Prague, 24 May 2004 (RFE/RL) -- Japan says it has solved a dispute with North Korea over relatives of Japanese kidnapped by the communist state decades ago.

The announcement came following a meeting in Pyongyang between Japanese Prime Minister Junichiro Koizumi and North Korean leader Kim Jong-il.

Koizumi said North Korea has agreed to release all eight relatives of the Japanese abductees, who were kidnapped in the 1970s and 1980s and repatriated two years ago.
Japan says that as many as 15 people were kidnapped from their home towns a quarter of a century ago and taken to North Korea to help train spies.


He said five were to be reunited with their parents in Tokyo.

The other three -- former U.S. soldier Charles Robert Jenkins and his two children -- will stay in North Korea for now.

Koizumi said he met with Jenkins, who allegedly deserted to North Korea in 1965 while patrolling on the South Korean side of the demilitarized zone.

He said Jenkins refuses to travel to Japan as he fears he would be tried by the U.S. military for desertion.
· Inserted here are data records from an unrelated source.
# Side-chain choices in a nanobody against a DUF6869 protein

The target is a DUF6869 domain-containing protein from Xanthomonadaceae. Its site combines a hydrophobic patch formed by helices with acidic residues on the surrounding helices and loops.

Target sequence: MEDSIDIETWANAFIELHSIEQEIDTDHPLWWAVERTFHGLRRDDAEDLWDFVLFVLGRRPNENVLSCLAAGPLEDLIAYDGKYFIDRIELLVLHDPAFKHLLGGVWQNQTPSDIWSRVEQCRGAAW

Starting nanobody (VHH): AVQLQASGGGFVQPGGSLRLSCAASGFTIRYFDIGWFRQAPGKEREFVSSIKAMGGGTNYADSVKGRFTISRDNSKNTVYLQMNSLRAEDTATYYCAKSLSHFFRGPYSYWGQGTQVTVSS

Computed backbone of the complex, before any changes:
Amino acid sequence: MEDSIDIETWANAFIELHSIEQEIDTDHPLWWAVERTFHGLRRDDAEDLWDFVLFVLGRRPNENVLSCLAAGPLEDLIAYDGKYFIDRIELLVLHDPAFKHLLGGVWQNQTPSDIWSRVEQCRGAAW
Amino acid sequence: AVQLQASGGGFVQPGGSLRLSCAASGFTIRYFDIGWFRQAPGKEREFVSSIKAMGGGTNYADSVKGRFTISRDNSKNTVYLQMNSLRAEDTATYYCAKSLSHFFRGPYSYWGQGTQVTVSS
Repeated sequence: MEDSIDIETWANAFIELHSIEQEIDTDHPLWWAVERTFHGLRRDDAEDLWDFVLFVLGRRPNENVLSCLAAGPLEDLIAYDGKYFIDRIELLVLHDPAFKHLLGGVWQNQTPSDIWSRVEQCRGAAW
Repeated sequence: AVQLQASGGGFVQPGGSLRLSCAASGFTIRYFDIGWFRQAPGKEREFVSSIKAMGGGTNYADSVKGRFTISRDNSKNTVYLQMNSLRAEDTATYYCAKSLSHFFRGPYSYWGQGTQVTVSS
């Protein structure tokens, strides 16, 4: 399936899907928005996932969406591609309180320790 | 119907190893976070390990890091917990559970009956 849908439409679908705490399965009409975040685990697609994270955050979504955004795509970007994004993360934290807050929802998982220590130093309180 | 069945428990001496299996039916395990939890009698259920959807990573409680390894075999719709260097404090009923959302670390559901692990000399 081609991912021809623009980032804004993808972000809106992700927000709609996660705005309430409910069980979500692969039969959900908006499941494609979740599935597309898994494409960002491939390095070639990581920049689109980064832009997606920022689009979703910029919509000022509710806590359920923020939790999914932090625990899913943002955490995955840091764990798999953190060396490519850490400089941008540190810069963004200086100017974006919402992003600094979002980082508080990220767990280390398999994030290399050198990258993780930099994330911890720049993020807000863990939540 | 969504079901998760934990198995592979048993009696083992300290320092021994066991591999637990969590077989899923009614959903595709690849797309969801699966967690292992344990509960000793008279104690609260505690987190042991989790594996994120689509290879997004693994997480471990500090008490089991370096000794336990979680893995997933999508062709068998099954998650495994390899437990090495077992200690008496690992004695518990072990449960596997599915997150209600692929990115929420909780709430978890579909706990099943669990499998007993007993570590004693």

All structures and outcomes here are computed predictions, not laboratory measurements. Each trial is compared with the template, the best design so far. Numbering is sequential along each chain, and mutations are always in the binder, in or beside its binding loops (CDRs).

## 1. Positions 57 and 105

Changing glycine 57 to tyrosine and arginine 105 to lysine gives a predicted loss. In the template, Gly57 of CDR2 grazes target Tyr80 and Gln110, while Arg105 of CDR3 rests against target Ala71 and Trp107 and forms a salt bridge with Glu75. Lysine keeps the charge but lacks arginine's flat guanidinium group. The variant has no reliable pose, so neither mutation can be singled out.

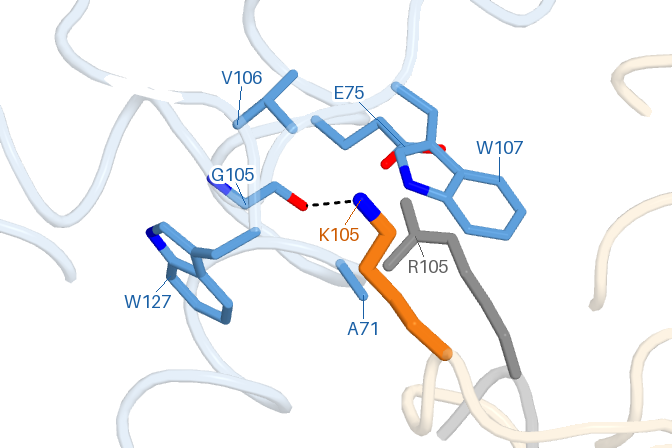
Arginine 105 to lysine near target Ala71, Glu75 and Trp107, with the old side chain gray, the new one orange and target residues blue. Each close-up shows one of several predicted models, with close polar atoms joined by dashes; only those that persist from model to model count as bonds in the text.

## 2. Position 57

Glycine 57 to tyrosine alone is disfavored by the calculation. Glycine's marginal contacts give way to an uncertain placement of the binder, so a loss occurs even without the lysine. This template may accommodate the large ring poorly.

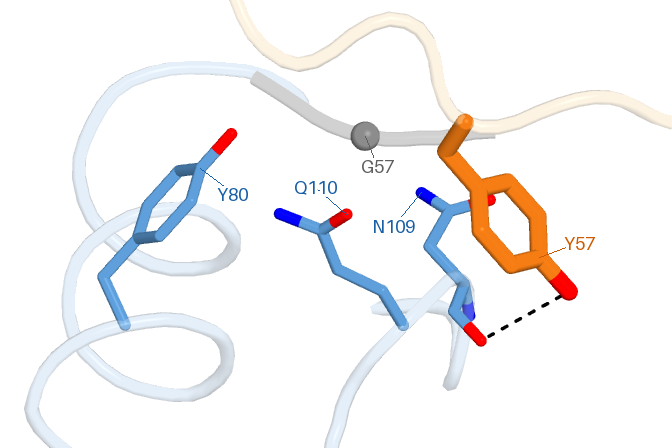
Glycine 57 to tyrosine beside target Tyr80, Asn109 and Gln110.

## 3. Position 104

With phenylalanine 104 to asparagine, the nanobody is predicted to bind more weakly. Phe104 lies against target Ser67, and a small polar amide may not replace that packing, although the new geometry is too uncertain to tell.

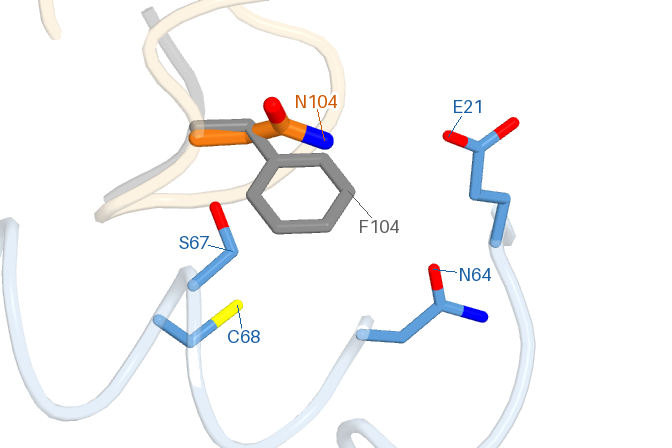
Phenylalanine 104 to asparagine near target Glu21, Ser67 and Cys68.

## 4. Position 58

But he said the family will meet in a third country, possibly China.

"On the abduction issue, five family members from the Hasuike family and Chimura families will be coming back with me on the plane to Japan [on 22 May]. As far as [Hitomi] Soga's husband Jenkins, we discussed this with Chairman Kim Jong-il, who told me that he left that matter up to Mr. Jenkins himself," Koizumi said.

Japan says that as many as 15 people were kidnapped from their home towns a quarter of a century ago and taken to North Korea to help train spies.

North Korea admitted two years ago it had kidnapped 13 Japanese citizens, but said eight of them were dead.

The remaining five then came back to Japan, but had to leave behind their North Korean-born children.

The kidnapping dispute has been an emotional issue for many Japanese.

Tokyo-based nurse Kazumi Okada said the children of the repatriated abductees are Japanese, “so of course they should come back to Japan.”

Takako Kato, a housewife, added, "It could be that they may be spared suffering if they were to stay in North Korea, but on the other hand, nothing could be happier than a family being able to be together."

In other news from the meeting, Koizumi said Kim told him he wants a nuclear-weapon-free Korean peninsula and reaffirmed a moratorium on ballistic missile launches.

A Japanese official said Japan will provide 250,000 tons of food aid and $10 million in medical supplies to North Korea.